Ход моих рассуждений был таков: после оккупации Чехословакии в окружавшем Бродского обществе рухнула, вернее сказать, растворилась стержневая коммунистическая идеология (в ее различных, в том числе оппозиционных советскому режиму вариантах). В коммунизме имелась своя внутренняя логика и этика, свойственная этой системе идей. Оккупация же малой коммунистической страны коммунистической империей являлась феноменом, никак не укладывавшимся в коммунистическую этику. Акцию такого сорта идеология вынести, не сломавшись, не могла — ни при какой погоде! После 1968 года в СССР осталась жить голая имперская идея захвата и покорения чужих народов — в незамутненно державном виде. Бродскому, естественно, дела не было ни до коммунизма, ни до империальности, но поэт не мог не ощутить глубинный сдвиг в обществе, в коем жил Орган мира сего. В «Римском цикле» невольно даже для создателя отразилась грядущая гибель ленивой, пошлой, сгнивавшей от бездуховности и потери моторных идей империи. Естественно, тезис доказывался цитатами и сравнительным анализом стихов — «до» и «после».
Ну, знаете ли, вы просто напрашивались на срок.
Фрагмент, посвященный Чехословакии, позднее и инкриминировался мне — по словам следователя В. П. Караба- нова (сам я «следственный» анализ моей статьи не видел, но нет оснований отвергать его правильность: статья несомненно была антисоветской). Поэтому, когда она оказалась в руках заказчика (Марамзина), Володя, естественно, испугался: «Миша, нас всех посадят, и культурное начинание будет погублено». Я мог, конечно, рисковать — но собой же, а не им и всей компанией. Поэтому согласился на Володино предложение переделать ее — «деполитизировать», как впоследствии деликатно выразился следователь. Но усилия что-то сделать, что-то изменить кончились пшиком: то ли не в силах оказалось написать литературоведческую статью, то ли просто неинтересно было переделывать… И я совершил неосторожный поступок: стал показывать рукопись знакомым литературоведам и писателям, которые могли дать какой-то совет насчет «переработки». Сколько-нибудь полезную идею не подсказал никто, но информатор органов среди них нашелся…

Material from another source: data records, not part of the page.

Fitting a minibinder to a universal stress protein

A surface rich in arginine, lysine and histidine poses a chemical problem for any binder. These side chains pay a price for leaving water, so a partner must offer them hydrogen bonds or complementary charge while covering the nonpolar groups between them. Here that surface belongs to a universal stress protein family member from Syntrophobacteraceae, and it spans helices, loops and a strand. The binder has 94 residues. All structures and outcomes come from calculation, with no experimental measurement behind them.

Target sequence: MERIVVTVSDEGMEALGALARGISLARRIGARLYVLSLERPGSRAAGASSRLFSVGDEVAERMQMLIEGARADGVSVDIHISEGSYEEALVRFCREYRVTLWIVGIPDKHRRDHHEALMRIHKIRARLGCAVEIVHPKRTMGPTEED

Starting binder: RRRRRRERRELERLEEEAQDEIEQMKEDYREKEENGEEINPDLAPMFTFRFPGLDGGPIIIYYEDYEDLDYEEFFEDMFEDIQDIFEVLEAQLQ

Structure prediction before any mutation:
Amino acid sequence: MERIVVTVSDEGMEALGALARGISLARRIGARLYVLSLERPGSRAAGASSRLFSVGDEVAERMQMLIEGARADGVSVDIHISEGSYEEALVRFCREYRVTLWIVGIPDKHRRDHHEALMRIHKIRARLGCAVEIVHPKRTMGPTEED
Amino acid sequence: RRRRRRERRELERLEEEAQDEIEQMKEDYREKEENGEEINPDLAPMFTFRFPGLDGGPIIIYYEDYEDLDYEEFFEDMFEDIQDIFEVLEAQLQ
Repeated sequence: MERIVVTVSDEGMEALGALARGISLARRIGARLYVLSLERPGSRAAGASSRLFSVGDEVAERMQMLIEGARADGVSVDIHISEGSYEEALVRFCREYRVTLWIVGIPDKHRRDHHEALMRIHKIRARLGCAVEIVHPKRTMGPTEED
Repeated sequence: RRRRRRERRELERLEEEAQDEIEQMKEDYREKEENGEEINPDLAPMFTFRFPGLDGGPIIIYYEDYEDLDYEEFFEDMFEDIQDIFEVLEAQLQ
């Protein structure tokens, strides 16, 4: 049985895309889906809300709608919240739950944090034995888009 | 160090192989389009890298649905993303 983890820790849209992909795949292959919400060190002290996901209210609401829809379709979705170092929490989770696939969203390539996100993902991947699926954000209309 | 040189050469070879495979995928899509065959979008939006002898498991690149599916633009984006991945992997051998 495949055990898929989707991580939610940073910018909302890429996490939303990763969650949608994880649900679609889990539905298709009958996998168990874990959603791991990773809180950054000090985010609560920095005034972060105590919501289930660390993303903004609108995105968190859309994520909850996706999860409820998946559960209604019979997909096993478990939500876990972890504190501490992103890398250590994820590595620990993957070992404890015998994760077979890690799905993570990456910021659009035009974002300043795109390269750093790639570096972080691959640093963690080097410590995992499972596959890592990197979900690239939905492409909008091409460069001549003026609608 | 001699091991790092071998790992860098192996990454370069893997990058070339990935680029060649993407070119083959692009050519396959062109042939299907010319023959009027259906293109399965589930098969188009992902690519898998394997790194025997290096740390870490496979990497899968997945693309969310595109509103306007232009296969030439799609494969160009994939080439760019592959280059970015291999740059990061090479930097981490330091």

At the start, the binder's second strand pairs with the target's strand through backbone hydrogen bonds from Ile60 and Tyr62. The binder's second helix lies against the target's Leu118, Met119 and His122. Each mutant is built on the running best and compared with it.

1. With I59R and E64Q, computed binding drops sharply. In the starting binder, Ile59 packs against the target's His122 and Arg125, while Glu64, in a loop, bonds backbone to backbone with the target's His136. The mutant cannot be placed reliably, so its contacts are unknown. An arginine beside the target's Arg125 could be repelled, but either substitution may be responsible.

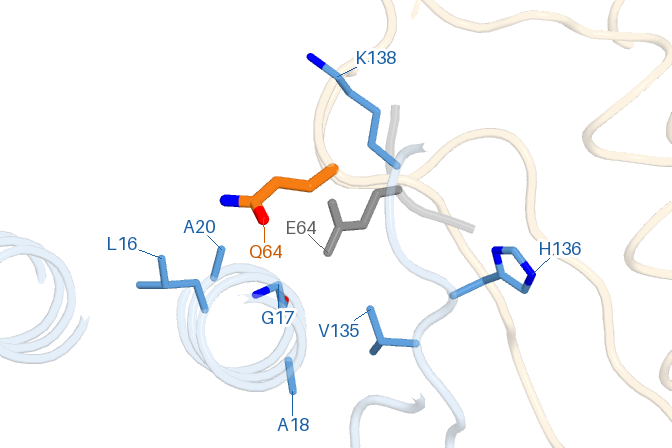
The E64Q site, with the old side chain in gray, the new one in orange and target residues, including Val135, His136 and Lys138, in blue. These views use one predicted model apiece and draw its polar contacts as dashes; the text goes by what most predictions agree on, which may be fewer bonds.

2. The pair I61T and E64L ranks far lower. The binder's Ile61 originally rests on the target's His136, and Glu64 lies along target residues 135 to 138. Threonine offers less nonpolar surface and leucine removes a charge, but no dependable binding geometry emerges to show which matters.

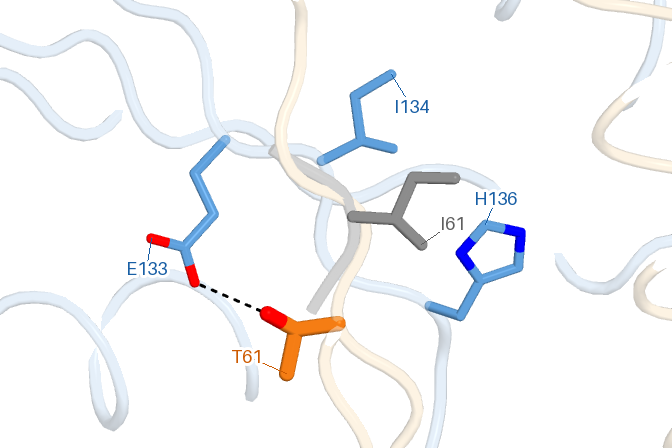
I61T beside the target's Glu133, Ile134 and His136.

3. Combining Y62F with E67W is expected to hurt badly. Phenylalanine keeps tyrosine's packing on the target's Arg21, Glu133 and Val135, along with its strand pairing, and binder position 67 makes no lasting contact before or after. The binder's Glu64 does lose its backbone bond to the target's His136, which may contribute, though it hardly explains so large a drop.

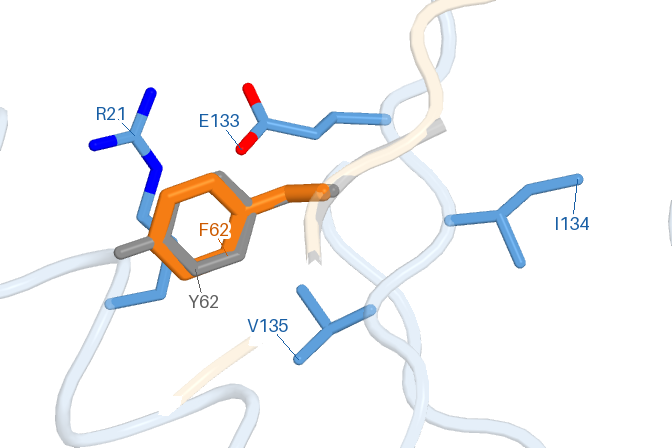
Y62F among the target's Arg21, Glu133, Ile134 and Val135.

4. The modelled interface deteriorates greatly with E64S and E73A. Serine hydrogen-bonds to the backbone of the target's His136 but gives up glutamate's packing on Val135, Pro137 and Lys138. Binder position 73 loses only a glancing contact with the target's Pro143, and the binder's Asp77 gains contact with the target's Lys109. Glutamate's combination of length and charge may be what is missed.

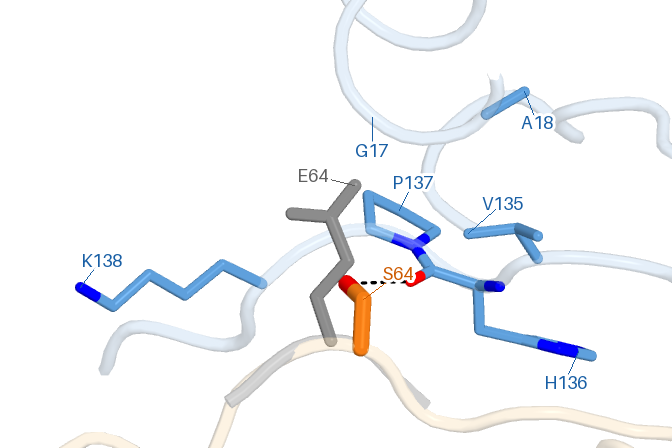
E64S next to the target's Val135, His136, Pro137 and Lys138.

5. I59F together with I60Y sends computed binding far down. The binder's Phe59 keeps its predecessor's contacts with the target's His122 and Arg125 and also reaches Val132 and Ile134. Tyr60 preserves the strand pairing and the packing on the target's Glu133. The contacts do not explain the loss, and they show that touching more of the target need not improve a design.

Каким образом к вашей статье оказался причастным Е. Г. Эткинд?
Давал я читать рукопись, например Маше Эткинд. Не без задней мысли, врать не буду — понадеялся, что если статья Маше понравится, она, возможно, покажет ее прославленному отцу. Ефим Григорьевич считался в тогдашнем Питере лучшим знатоком поэзии вообще и поэзии Бродского в частности. Расчет сработал: однажды Маша прибежала к нам в квартиру: «Приехал папа, хочет с вами поговорить».